No pudo imaginar que apenas cambió el canal de su televisor, todos los aparatos de la casa de electrodomésticos se activaron al unísono. Los del interior del salón y los muchos televisores que estaban desplegados sobre la espaciosa vidriera. Se activaron con una sincronía perfecta y letal: en todas las pantallas apareció la señal de Venus clara como la luna: una rubia escultural y algo plastificada revolcándose en la catrera junto a un atlético pelirrojo con más gym que cerebro, en el paraíso de Adán y Eva devorando la manzana prohibida.

El sereno prendió un cigarrillo, estiró las piernas, bostezó otra vez y miró la escena con más curiosidad que goce. Su mente en ningún momento atisbó a concebir que durante esa larga media hora de proyección cinematográfica, todos los remiseros, taxistas y demás vecinos que venían en sus coches particulares habían clavado los frenos frente a la vidriera del negocio para contemplar un episodio de sexualidad bizarra con tinte surrealista.

"Ese martes llevé a un borrachín de un club de barrio a su casa. También convencí a un tipo que a la salida del Casino quería amasijarse desde el Murallón del Dique, y hasta hice un viaje con el padre de un chico que los zorros habían interceptado cerca del Campus sin el último recibo del seguro. Volví con el pibe y el viejo a las puteadas porque el auto se lo llevó la grúa. Era una jornada para olvidar hasta que pasé por el negocio y me vi la película de Venus gratis.
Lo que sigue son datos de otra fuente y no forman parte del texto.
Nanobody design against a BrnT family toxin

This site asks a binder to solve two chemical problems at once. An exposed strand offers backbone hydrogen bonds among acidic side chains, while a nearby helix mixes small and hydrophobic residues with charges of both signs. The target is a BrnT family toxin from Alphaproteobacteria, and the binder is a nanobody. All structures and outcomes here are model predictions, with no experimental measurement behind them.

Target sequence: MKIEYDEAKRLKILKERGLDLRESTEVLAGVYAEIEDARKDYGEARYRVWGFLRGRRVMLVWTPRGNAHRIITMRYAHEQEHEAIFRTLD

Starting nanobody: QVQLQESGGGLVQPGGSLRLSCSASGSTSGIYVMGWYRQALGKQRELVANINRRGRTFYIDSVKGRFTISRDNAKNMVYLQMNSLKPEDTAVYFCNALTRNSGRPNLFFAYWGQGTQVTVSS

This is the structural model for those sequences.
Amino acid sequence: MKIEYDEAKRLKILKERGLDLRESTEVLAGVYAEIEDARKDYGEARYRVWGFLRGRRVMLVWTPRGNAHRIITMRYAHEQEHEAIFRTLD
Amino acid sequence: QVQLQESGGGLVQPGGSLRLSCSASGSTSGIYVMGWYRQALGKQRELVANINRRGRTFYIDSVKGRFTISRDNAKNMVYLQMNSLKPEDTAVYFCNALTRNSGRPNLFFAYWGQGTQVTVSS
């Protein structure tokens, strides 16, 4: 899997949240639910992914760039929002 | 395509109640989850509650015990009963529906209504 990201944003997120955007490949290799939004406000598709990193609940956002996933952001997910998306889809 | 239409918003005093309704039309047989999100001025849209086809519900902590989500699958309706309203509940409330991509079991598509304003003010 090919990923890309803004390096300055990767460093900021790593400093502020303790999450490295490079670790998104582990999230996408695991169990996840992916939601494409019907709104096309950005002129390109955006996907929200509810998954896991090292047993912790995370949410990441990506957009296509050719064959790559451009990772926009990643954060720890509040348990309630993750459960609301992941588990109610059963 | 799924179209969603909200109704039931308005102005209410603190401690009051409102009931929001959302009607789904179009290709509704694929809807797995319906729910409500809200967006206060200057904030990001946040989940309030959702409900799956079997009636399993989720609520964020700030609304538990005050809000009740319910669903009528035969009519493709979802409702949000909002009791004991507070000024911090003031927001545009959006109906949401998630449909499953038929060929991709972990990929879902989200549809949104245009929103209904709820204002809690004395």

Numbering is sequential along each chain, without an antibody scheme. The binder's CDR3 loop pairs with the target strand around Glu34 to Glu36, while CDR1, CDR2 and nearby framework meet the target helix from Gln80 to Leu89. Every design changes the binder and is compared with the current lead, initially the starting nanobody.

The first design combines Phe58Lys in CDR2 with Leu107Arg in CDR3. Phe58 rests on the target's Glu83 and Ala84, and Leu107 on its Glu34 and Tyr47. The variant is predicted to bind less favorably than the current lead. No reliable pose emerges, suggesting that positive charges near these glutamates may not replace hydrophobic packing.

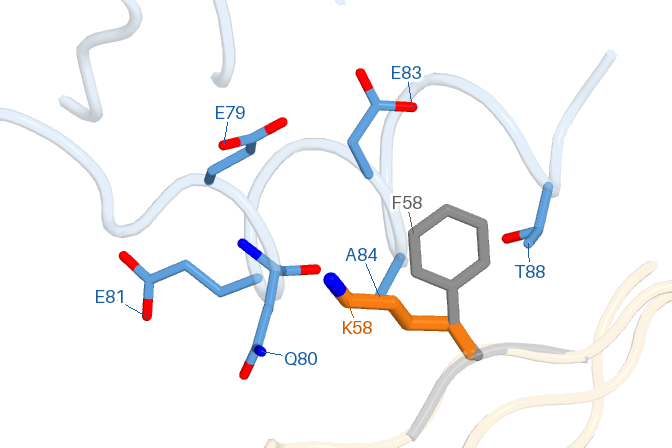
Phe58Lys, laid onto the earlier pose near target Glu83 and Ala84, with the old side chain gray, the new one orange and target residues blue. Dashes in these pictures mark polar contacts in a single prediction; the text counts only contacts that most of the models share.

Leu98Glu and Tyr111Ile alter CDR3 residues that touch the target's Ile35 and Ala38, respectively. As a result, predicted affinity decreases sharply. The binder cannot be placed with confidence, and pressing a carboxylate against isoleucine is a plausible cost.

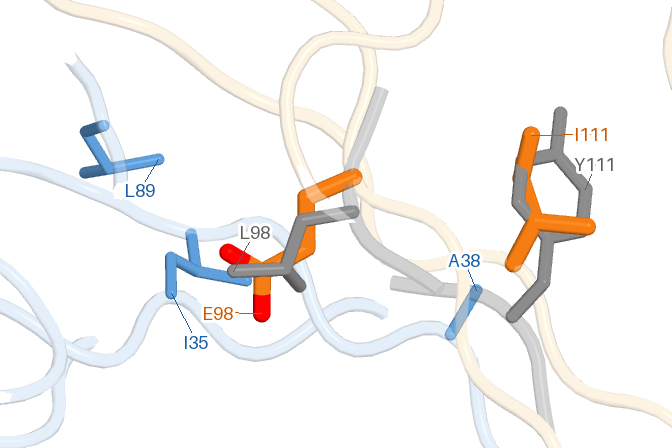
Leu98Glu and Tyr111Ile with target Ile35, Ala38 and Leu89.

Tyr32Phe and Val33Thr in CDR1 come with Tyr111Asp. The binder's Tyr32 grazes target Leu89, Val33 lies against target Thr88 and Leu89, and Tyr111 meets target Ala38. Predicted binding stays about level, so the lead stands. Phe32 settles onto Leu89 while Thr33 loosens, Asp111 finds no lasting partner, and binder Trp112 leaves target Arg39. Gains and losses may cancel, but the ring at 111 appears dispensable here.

Me salvó la noche", confió, divertido, uno de los tantos remiseros que se detuvo para contemplar la función de cine porno que el sereno de la casa de electrodomésticos, involuntariamente, activó desde su anónimo televisor en el mínimo reducto donde transcurría cada una de sus noches.

Cuando al otro día el gerente de la firma lo llamó a su despacho, el sereno volvió a sentir un inquietante presentimiento: "Hombre, la próxima vez sea más cuidadoso?", lo retó con suavidad el gerente. Era un tipo joven y le daba no sé qué destratar al veterano cuidador nocturno. El sereno supo entonces que había llegado al final del camino. Esa misma noche guardó su equipo de mate en el bolso, se despidió del sucucho con una mirada cargada de nostalgia, firmó la renuncia y se volvió a su casa. A intentar volver a dormir en paz como casi todo el mundo.